In the sixth sense, sight, it is the sentient soul that works on the etheric body and flows into it, but strange to say, this effect partakes of the nature of thought. It represents a mental principle, and the thoughts constitute the subconscious element of the process. The sentient soul subconsciously bears within it what the consciousness soul then raises to consciousness as thought. What flows out of the eyes is a thinking in the sentient soul. Real thought substance streams out of the eyes from the sentient soul. This thought substance has far greater elasticity than the other substances that flow out when the sense of smell or of taste is active. It can reach out much farther toward its objects — indeed, it is a fact that something of an astral substance streams forth from men to far distant objects, unchecked until some other astral element offers resistance.
The scientific explanation that in seeing, ether waves enter the eye and the latter then projects the image outward, can mean nothing to sound thinking. Somebody would have to be inside to work the projecting business, wouldn't he? What a horribly superstitious notion, this “Something that busily projects!” When in trouble, science, so proud of its “naturalism,” does not disdain the assistance of that “imagination” it professes to scorn.
It is something astral, then, thought substance, that flows toward the object. An astral element leaves the body, streams toward the object, and continues onward until opposed by another astral element. The conflict between these two astral elements engenders color, which we sense as pertaining to objects. Actually, the genesis of color occurs at the boundary of objects, where the astral element emanating from the human being collides with that of the object. Color comes into being where the inner and the outer astral elements meet.
Here spiritual science leads us to a strange phenomenon. We learned that really a kind of thinking resides in the sentient soul, but that its first appearance is in the intellectual soul and that it only becomes conscious in the consciousness soul.

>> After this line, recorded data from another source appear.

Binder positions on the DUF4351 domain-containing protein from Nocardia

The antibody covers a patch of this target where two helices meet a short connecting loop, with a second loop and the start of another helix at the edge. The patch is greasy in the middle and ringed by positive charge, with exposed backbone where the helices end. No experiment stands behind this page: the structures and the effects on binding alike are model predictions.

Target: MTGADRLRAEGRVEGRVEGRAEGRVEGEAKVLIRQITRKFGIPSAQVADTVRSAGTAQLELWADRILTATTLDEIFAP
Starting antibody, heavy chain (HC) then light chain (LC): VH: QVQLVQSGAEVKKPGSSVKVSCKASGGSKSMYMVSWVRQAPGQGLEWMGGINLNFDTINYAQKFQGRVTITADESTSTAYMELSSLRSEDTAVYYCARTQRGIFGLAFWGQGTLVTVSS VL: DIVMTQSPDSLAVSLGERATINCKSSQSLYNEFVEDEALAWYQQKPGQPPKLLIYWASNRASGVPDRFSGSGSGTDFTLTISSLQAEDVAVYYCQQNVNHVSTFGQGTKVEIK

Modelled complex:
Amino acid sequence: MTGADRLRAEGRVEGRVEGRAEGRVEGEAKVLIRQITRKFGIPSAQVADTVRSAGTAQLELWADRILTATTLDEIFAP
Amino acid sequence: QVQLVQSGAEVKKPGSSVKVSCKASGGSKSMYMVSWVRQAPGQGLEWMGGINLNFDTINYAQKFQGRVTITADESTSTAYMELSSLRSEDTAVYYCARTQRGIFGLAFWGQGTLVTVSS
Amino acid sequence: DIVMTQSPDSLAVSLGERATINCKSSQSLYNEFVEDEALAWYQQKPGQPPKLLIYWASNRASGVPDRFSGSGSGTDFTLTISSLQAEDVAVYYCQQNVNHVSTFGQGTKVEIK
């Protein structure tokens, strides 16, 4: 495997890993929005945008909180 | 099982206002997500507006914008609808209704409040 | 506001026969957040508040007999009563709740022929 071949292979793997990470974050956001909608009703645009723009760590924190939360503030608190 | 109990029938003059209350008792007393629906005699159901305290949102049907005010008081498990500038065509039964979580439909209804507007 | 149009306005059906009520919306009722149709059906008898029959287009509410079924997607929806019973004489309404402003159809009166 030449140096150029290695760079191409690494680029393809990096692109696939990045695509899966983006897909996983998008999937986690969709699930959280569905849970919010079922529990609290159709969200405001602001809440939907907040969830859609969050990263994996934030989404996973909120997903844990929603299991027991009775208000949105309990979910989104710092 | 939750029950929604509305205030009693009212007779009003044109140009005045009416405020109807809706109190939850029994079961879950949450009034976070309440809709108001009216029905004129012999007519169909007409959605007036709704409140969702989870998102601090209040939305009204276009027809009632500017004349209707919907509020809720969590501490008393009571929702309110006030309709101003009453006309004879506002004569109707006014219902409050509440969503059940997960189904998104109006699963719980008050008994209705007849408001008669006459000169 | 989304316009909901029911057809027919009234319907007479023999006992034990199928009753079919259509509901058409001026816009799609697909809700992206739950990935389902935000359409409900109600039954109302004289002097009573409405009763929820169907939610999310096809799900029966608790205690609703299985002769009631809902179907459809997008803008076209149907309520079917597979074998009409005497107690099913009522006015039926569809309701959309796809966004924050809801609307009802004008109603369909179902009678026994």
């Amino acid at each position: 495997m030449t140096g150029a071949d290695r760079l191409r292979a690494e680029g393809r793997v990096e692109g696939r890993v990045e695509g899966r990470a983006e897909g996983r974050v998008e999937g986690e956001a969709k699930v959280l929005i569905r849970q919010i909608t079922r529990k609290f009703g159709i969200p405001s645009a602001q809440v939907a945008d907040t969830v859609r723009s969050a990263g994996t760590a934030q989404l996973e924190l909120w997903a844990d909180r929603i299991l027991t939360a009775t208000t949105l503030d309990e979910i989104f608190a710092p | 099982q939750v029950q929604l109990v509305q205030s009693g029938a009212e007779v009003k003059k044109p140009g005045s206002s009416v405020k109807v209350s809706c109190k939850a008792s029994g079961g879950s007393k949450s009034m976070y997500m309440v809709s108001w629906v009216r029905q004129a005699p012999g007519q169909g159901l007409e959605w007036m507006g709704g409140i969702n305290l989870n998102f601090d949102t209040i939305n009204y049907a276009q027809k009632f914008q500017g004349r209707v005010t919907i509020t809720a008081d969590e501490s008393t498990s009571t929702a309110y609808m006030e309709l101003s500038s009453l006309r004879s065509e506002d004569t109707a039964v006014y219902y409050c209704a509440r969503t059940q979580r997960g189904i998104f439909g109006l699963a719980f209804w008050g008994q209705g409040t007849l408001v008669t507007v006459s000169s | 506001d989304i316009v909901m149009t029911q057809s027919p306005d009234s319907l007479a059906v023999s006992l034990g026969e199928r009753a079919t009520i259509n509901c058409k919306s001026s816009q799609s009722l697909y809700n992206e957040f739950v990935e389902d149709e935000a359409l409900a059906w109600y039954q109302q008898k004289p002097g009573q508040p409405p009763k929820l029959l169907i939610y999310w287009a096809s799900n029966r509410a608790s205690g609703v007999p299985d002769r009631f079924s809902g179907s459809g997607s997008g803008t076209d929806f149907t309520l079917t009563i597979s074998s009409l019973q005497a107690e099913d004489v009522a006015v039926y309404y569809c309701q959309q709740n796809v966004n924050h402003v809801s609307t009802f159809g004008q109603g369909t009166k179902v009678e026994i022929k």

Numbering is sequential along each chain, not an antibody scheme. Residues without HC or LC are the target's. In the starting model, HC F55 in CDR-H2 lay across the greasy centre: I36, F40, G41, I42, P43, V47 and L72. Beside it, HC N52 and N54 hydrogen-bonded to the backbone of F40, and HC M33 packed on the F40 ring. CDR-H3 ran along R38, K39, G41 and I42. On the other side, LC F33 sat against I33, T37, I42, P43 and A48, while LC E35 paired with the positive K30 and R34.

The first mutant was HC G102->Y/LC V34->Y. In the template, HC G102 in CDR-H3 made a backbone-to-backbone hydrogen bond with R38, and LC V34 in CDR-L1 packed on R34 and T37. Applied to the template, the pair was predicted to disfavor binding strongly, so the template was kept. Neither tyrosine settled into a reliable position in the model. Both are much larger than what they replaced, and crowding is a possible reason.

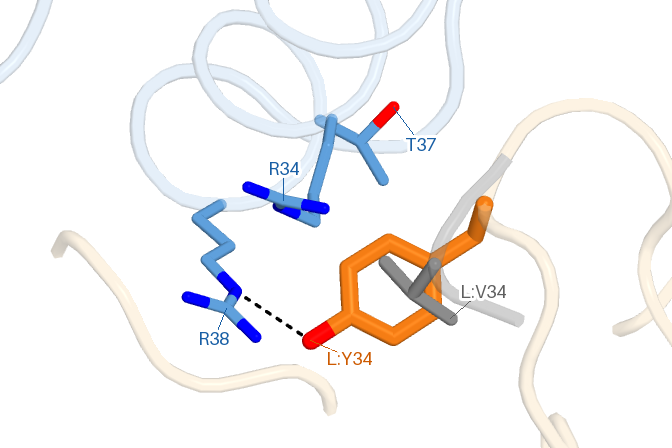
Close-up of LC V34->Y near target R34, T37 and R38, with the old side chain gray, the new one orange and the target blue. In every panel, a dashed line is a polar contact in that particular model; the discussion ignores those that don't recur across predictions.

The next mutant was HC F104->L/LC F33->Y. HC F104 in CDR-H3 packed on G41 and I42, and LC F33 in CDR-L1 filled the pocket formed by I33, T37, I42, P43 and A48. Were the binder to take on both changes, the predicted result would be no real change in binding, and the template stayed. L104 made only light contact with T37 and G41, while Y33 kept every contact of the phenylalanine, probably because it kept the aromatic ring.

In the sentient soul it is subconscious. Now, when we look at an object with both eyes, we have two impressions that in the first instance do not reach our consciousness, although they originate in an unconscious thought process. Two mental efforts must be made, because we have two eyes. If we are to become conscious of these mental efforts, however, we must travel from the sentient soul by way of the mental soul to the consciousness soul. This path can be readily visualized by means of a simple analogy from the sense world. We have two hands and we feel each one individually, but if we wish this feeling to become conscious, that each hand should feel the other, they must touch each other, cross. If the impressions gained in the sentient soul through mental effort are to enter our consciousness, they must cross. In that way you feel your own hand; you render conscious what you ordinarily do not feel. Just as you must touch an external object to become conscious of it, so contact is here necessary if objects are to enter our consciousness. That is also the reason why the two optic nerves in the physical brain are crossed. Through this crossing, an effort made subconsciously in the sentient soul is raised into the consciousness soul; one effort can be sensed by means of the other. That is an illustration of the way anthroposophy teaches us to know the human being down to the most intricate anatomical details.